Bolsista de doutorado do Conselho Nacional de Desenvolvimento Científico e Tecnológico (CNPq).
“Carnaúba é assim: dá em todo em canto”. Andando pelo Delta do Rio Parnaíba é difícil discordar disso. A carnaubeira faz-se presente nas portas e nos quintas das casas, na beira do rio, nas calçadas de prédios públicos, no meio fio de avenidas. Há quem a chame de “árvore da vida”, porque dela tudo se aproveita. Das raízes fazem remédios; com o caule, móveis, cercas, casas. As palhas são bastante apreciadas no artesanato de cestos, redes, tapetes e o que mais a criatividade permitir. Elas fornecem ainda matéria prima para a produção de velas, microchips, cera, cosméticos e produtos lubrificantes. Antes disso, obviamente, suas folhas precisam ser retiradas do alto de suas copas. É sobre este processo que irei narrar através de imagens.
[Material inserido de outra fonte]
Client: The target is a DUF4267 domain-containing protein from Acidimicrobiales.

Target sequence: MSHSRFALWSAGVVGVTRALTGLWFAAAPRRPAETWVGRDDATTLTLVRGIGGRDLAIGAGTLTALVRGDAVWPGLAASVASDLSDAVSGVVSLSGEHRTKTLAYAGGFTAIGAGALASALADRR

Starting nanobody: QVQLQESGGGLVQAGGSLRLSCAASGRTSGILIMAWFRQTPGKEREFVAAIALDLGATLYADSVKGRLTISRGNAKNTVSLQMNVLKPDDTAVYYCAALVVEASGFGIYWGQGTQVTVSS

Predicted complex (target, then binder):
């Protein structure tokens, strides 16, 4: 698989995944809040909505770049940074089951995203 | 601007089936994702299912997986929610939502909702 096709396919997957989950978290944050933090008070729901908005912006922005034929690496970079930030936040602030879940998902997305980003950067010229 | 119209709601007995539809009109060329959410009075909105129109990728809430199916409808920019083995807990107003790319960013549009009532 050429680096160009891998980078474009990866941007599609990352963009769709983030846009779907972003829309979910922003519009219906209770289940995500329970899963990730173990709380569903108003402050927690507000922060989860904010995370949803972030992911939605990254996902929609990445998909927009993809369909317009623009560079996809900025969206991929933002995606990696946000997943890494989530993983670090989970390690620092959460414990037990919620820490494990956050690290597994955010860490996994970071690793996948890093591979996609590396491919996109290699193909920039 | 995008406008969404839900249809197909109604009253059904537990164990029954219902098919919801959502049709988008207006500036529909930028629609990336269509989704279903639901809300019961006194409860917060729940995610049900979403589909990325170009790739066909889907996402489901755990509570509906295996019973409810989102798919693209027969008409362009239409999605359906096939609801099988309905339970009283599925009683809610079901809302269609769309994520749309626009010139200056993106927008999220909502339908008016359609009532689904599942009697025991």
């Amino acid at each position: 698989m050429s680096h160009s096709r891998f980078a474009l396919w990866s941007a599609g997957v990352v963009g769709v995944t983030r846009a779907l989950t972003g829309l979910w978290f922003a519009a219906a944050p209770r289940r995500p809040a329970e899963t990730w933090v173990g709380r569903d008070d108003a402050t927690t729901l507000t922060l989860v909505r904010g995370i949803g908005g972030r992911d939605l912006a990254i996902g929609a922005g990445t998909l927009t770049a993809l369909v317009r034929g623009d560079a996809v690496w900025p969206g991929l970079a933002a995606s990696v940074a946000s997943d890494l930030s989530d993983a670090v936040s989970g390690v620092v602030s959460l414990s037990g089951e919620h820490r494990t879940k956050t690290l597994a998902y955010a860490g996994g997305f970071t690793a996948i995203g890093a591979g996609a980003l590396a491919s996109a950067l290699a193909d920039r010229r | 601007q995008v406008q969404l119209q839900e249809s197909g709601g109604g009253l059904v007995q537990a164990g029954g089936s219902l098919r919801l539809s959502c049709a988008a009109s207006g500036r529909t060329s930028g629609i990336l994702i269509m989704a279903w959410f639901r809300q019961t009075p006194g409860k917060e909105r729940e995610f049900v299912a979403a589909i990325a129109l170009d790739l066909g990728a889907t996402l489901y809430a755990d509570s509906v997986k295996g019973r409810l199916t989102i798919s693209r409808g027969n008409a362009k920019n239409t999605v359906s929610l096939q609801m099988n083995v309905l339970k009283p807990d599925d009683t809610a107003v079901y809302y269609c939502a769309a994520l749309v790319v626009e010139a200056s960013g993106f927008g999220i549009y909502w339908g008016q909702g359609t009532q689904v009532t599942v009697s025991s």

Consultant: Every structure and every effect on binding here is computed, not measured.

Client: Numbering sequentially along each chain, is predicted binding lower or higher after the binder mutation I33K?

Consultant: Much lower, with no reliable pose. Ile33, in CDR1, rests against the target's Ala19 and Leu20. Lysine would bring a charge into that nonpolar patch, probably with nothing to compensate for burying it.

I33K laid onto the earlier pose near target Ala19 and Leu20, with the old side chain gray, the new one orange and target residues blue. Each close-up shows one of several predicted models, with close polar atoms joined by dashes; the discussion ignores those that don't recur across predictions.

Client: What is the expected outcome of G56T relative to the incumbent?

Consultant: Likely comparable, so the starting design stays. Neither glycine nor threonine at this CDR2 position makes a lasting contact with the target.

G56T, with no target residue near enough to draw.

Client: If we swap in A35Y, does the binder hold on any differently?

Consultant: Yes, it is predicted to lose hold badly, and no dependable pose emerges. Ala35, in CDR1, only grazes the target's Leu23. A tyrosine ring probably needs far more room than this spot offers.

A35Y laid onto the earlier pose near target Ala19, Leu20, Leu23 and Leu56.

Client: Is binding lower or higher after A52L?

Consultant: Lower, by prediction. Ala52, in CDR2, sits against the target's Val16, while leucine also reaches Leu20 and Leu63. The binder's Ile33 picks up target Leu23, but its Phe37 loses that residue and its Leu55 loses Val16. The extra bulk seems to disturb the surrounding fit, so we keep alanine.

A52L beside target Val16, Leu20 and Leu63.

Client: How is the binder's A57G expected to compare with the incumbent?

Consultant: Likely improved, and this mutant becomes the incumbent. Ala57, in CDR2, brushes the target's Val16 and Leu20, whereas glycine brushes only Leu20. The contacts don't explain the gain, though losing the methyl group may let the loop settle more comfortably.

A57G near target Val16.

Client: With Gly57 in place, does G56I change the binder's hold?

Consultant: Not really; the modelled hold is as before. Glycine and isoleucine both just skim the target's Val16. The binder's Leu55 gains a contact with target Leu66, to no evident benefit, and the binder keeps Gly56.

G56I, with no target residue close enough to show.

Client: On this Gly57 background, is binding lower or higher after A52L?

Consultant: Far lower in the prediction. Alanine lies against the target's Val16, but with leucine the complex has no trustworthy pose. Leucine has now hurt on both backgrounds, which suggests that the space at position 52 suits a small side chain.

Apesar de amplamente presentes no semi-árido nordestino, é nos carnaubais onde encontramos várias delas. Juntas. Exuberantes! Medindo até 20 metros. Suas palhas são coletadas com o auxílio de uma foice. Na Reserva Extrativista Marinha do Delta do Parnaíba (lugar onde o ensaio foi realizado) a organização para esta atividade ocorre em “turmas”. Grupos de pelo menos quatro homens que – desempenhando diferentes funções – coletam e preparam a folha da carnaúba para serem trituradas em máquinas. Somente assim se obtém o pó com o qual produtos derivados da planta serão confeccionados. Porém, se a máquina realiza uma das principais transformações técnicas (Sautchuk, 2017) implicadas nesta cadeia produtiva, é apenas através do manuseio da folha por mãos humanas que isso se torna possível.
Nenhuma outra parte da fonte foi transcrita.